孔洞对双晶TiAl合金断裂行为影响的声发射响应

本文基于分子动力学方法,对含孔洞的双晶TiAl合金试样进行了单轴拉伸模拟,在纳米尺度下研究了材料变形和断裂过程中的缺陷演化行为及其声发射响应。研究发现：孔洞大小和位置对材料的弹性模量影响较小,屈服强度随孔洞尺寸的增大而降低；进入塑性变形后,孪晶界对孔洞边缘连续发射的位错有阻碍作用,使晶体强度增加；达到屈服应力时,含晶界孔洞的试样更容易产生稳定的位错结构,阻碍其他位错运动,从而提高了晶体强度；通过对拉伸过程中的声发射信号进行分析,发现声发射信号主要来源于晶格振动,并且具有较大的功率值范围和较低的中值频率；位错滑移的声发射信号表现出宽频域的特点,位错增殖和位错塞积的声发射信号表现出低功率的特点；裂纹扩展的声发射信号属于突发型信号,表现为高频率、高功率的特征。

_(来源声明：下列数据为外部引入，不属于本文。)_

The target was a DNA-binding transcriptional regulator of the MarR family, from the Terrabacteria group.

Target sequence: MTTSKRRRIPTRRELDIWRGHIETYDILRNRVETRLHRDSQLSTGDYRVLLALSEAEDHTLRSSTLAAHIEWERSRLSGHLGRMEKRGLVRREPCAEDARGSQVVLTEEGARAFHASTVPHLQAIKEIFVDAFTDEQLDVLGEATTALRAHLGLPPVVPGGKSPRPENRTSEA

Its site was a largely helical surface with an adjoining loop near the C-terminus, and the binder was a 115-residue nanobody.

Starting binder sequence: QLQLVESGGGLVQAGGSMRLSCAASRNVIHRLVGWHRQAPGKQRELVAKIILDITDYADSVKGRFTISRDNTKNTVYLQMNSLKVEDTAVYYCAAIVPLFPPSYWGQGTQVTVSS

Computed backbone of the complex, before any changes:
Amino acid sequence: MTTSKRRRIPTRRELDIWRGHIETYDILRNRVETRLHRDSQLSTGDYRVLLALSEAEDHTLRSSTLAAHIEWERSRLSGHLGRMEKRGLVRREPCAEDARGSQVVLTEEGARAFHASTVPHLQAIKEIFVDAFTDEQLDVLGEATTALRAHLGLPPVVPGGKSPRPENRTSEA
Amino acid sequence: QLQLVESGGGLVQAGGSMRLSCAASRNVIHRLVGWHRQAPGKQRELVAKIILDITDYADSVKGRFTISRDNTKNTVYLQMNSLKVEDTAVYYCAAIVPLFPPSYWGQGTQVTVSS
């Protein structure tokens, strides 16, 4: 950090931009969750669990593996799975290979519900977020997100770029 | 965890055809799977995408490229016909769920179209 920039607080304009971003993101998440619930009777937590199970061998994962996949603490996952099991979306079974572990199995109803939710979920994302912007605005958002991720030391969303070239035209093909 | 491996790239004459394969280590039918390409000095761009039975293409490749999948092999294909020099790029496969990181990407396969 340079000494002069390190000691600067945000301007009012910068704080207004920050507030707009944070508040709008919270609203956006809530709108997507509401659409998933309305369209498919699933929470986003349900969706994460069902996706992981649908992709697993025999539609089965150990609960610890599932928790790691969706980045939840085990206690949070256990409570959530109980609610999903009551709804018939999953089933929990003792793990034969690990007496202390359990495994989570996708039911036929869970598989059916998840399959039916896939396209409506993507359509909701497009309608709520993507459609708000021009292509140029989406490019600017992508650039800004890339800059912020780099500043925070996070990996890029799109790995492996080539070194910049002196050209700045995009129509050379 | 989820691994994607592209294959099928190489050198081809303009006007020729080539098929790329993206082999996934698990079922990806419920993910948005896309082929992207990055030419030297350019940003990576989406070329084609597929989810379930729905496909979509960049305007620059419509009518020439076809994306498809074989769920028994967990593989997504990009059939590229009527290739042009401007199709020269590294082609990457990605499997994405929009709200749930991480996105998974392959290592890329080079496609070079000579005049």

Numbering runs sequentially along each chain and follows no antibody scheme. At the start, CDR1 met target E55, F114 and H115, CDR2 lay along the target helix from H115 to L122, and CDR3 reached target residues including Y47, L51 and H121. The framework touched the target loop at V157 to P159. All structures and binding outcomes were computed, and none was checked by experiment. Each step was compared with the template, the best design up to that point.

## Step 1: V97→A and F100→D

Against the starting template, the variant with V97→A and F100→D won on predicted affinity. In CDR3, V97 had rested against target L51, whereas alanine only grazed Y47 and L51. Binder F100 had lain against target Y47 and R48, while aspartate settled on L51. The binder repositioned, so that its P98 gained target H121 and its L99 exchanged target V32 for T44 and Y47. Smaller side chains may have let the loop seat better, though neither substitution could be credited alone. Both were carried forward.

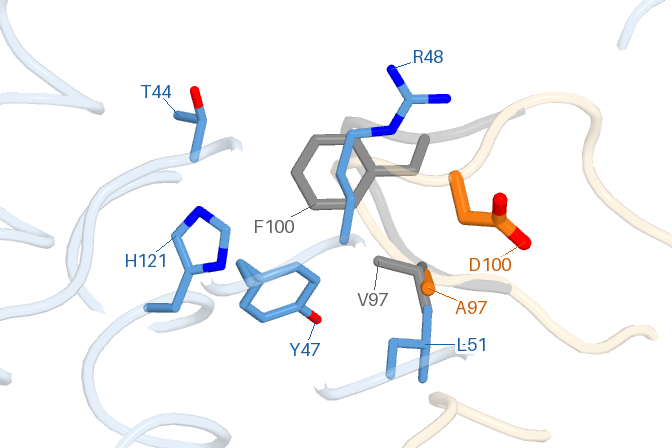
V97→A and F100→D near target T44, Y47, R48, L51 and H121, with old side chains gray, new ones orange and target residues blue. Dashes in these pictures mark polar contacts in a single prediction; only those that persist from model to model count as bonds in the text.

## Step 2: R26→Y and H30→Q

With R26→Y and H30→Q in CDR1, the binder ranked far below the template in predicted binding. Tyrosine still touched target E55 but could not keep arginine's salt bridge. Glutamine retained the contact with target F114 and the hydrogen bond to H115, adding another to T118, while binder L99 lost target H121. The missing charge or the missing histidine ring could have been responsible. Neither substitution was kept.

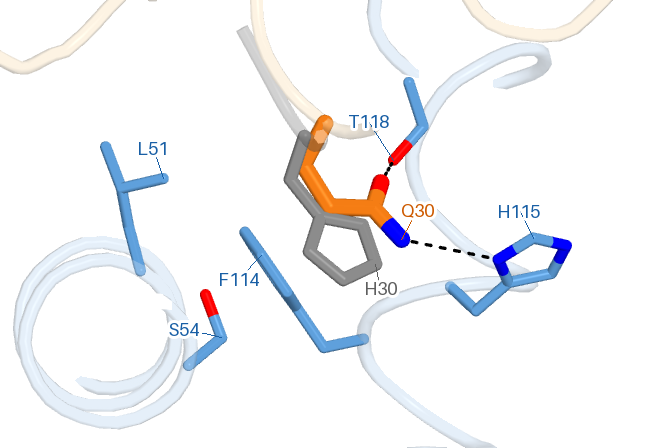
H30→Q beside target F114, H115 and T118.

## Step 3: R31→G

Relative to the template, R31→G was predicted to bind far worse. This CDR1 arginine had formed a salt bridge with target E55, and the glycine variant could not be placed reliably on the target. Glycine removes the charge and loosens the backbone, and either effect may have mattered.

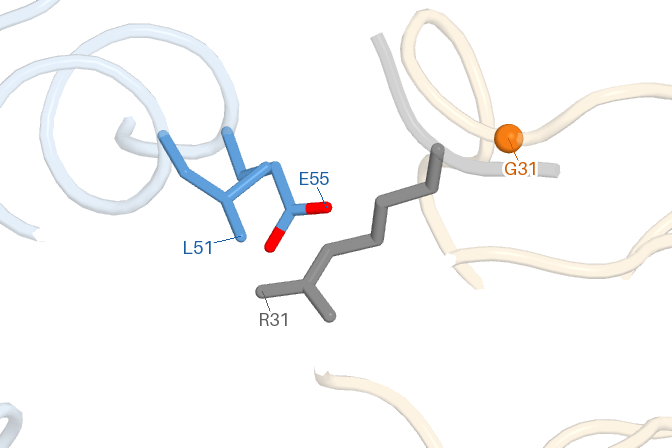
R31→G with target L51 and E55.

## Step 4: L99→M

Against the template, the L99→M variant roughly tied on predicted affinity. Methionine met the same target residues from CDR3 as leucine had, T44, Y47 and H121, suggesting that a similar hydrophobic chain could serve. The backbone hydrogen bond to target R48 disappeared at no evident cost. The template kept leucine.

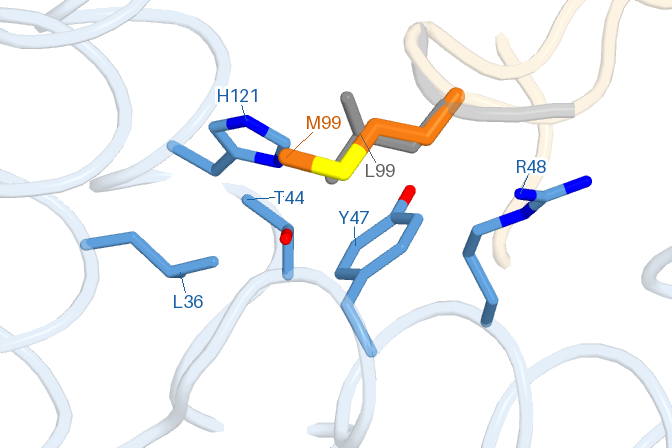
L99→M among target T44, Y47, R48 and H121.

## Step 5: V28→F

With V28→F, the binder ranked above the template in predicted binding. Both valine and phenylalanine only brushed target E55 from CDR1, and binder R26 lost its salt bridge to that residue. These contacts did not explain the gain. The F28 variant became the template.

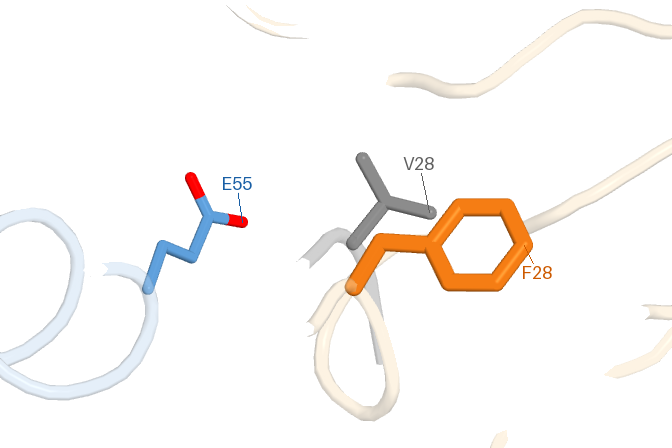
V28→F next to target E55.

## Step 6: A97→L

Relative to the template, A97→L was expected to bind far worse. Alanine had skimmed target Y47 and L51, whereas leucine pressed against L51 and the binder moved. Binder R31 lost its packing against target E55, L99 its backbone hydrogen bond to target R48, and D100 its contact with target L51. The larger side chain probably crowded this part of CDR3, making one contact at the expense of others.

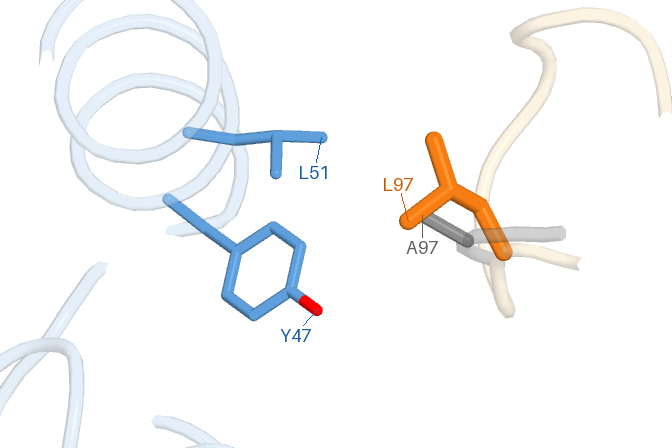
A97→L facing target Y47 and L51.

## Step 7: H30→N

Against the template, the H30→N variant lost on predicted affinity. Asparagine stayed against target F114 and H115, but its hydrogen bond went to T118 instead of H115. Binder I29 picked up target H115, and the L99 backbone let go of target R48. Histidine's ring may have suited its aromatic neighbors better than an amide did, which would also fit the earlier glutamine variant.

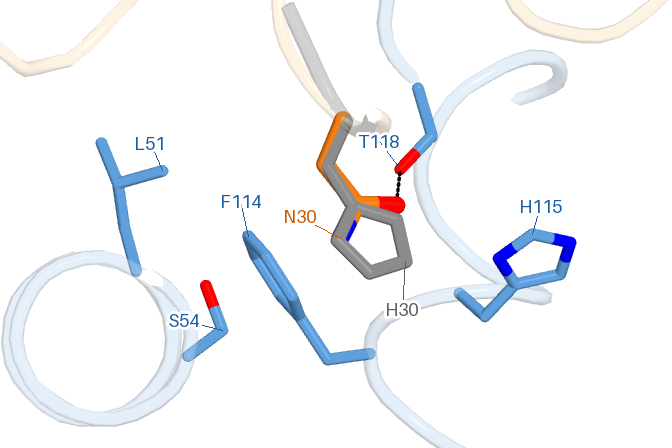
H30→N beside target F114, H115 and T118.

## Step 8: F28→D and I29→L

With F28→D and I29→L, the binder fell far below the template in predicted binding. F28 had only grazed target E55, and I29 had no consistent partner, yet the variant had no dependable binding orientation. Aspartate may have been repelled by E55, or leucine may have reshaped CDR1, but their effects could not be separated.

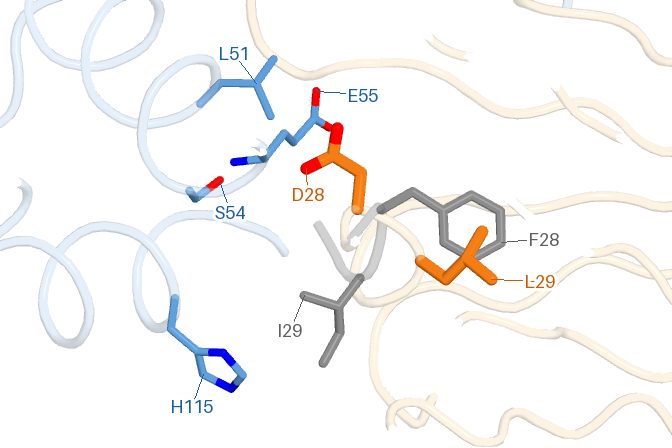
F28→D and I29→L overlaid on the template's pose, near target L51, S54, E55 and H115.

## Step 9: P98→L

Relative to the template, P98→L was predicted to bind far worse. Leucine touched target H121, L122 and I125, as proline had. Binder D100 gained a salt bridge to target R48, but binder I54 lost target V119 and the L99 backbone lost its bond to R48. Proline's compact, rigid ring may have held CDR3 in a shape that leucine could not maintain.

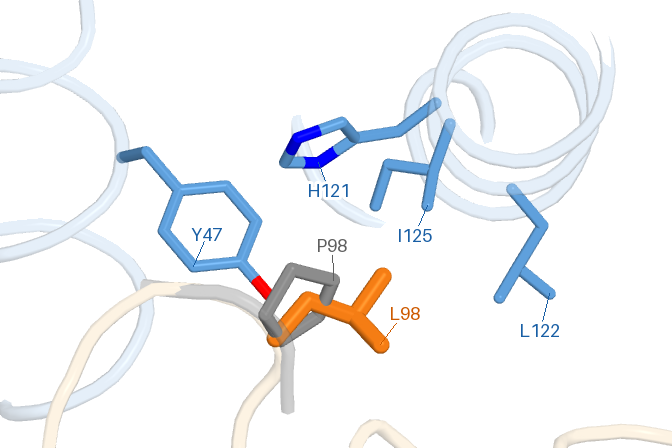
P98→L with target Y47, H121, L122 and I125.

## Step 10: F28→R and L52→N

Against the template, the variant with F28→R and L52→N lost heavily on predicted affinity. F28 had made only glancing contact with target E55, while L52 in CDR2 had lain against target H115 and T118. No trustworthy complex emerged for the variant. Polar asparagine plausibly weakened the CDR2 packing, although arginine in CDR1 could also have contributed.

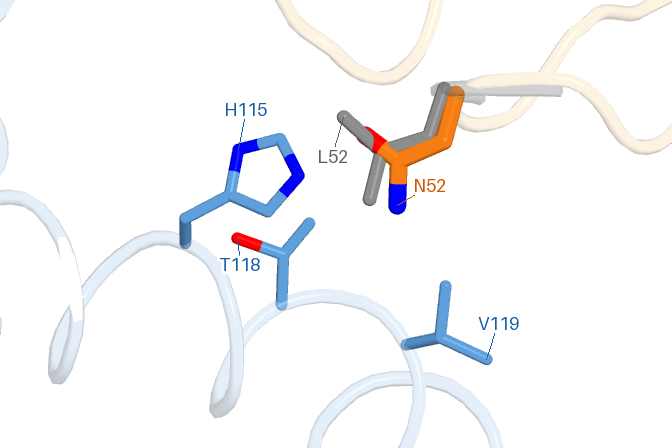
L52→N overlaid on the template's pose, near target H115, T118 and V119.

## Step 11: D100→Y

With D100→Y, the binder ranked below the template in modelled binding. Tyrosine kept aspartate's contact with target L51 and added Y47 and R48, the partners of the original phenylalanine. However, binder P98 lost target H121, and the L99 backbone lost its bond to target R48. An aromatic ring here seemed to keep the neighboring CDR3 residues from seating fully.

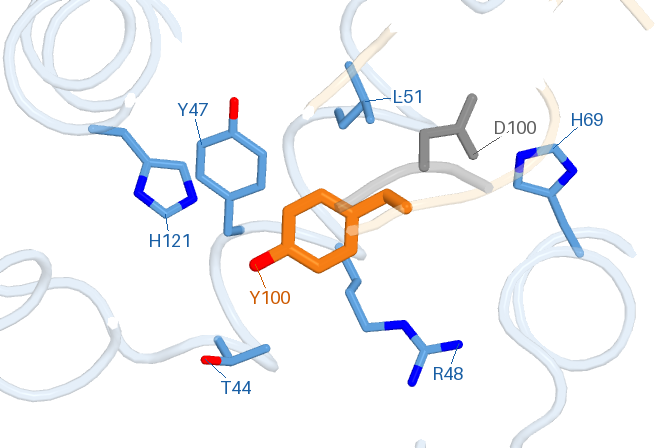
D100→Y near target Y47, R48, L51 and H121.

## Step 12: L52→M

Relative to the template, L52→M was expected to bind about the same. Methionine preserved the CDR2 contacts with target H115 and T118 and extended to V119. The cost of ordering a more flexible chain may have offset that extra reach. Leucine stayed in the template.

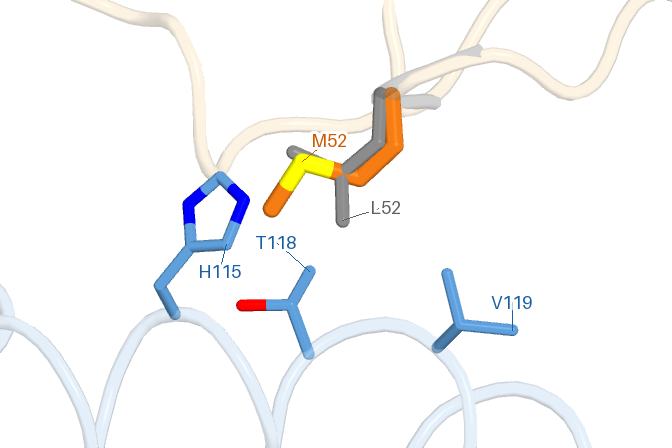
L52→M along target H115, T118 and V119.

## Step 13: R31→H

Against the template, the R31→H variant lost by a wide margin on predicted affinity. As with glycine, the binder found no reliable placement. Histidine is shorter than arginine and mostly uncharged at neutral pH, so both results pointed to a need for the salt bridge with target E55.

Acoustic Emission Response on Effect of Voids on Fracture Behavior of Bicrystal TiAl Alloy

Based on the molecular dynamics method, the uniaxial tensile simulation of the bicrystal TiAl alloy containing voids is performed. The evolution behavior of defects and acoustic emission(AE) response on the deformation TiAl alloy and fracture of the TiAl alloy are studied at nanometer scale. The results show that the size and location of the voids have little influence on the elastic modulus of the TiAl alloy and the yield strength decreases with the increase of the void size. After plastic deformation, twin boundary can block dislocation emitted continuously at the edge of void, and increase crystal strength. When yield stress is reached, the TiAl alloy with voids at grain boundary is more likely to produce stable dislocation structure, which hinders the movement of other dislocations, thus improving the crystal strength. Through the analysis of the AE signals during the stretching process, it is found that the AE signals mainly come from lattice vibration, and has a large power range and a lower median frequency. The AE signals of dislocation slip reveal the characteristics of wide frequency domain, and the AE signals of dislocation proliferation and dislocation accumulation display the characteristics of low power. The AE signals of crack propagation belongs to the burst signal, which is characterized by high frequency and high power.